29, 30 июля. Суббота. Воскресенье
Субботы, кажется, не было вовсе. Выпадают дни — как сны. В них живешь приглушенно, на ощупь, расплывчато. Организм дремлет наяву, сосредоточенный на полутонах подсознания. Что-то, конечно, происходит, но вроде и не с тобой. Желания беспредметны, движения бесцельны, мысли рассеяны — оглянешься и не знаешь, что ты делал час назад… Туманно всплывают какие-то обрывки: сковородка с подгоревшей колбасой на кухонном столе, раскрытый томик Чехова, зеленый до жути, жужжание мух под потолком, запах мастики, внезапный рев пожарной сирены, игральные карты на тумбочке, еще что-то такое…
Хорошо помню, вечером (или утром?) позвонил Миша Воронов и в приказном порядке велел мне собираться за грибами. Сказал, заедут за мной на машине часиков в шесть утра. Чтобы не вступать в нелепый разговор, я сразу дал согласие, уверенный, что никаких грибов на свете давно не существует…
Видение Леночки в комнате. Твердое решение никогда больше не звонить Наташе. Какие-то бодрячки на экране телевизора, говорящие все те слова, которые они говорят из вечера в вечер. Сон в летнюю ночь.
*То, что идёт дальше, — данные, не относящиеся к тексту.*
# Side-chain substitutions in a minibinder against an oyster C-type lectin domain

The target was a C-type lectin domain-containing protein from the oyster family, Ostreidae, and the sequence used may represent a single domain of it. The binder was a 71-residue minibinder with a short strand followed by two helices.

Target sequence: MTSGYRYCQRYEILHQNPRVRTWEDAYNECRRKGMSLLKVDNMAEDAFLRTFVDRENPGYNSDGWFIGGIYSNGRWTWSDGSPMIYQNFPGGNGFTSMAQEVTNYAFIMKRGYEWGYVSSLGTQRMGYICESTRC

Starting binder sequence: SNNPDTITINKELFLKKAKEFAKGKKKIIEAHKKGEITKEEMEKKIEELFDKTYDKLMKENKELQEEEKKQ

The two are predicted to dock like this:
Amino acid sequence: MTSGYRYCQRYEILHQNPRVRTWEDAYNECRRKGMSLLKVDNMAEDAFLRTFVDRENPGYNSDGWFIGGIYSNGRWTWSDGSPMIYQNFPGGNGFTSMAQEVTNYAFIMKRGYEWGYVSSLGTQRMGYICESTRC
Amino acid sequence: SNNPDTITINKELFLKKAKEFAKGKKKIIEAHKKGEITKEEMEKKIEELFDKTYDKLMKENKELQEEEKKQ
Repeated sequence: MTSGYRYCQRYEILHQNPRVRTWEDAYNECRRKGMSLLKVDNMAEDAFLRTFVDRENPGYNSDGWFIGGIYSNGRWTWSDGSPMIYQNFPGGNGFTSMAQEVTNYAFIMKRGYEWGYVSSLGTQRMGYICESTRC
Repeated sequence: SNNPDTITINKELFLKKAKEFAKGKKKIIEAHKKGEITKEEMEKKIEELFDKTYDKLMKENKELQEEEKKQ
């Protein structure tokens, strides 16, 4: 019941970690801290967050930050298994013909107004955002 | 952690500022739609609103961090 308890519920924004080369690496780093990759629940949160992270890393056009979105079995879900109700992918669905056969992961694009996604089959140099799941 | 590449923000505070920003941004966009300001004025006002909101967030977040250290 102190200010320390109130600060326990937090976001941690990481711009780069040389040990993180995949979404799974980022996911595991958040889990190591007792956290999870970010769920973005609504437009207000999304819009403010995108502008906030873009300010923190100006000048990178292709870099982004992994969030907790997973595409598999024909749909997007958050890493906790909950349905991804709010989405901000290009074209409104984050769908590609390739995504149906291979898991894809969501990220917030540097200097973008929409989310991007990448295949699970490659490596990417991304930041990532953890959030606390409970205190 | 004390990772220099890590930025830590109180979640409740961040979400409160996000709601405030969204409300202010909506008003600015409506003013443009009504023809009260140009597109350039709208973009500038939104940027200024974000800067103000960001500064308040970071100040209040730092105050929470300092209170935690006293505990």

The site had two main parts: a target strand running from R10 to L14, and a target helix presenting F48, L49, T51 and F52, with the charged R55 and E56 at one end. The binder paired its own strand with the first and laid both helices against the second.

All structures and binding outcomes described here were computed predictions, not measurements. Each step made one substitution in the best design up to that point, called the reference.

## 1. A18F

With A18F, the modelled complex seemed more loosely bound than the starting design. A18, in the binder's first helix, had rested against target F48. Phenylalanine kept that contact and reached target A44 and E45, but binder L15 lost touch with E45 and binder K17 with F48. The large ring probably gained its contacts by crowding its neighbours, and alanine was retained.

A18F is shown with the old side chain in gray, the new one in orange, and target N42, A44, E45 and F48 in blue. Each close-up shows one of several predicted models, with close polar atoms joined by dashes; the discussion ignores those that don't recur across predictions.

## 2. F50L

Стояние на лестничной площадке с заглядыванием в пролет. Обезумевший сосед, пытающийся пробиться через потолок с помощью электродрели. Горячая вода в ванне, ощущаемая как лейкопластырь. Терзания любви несчастной. Дрожание коленок и боль в крестце. Дважды два — четыре. Аты баты, шли солдаты, шли солдаты на базар. Пряталась не Леночка, а я.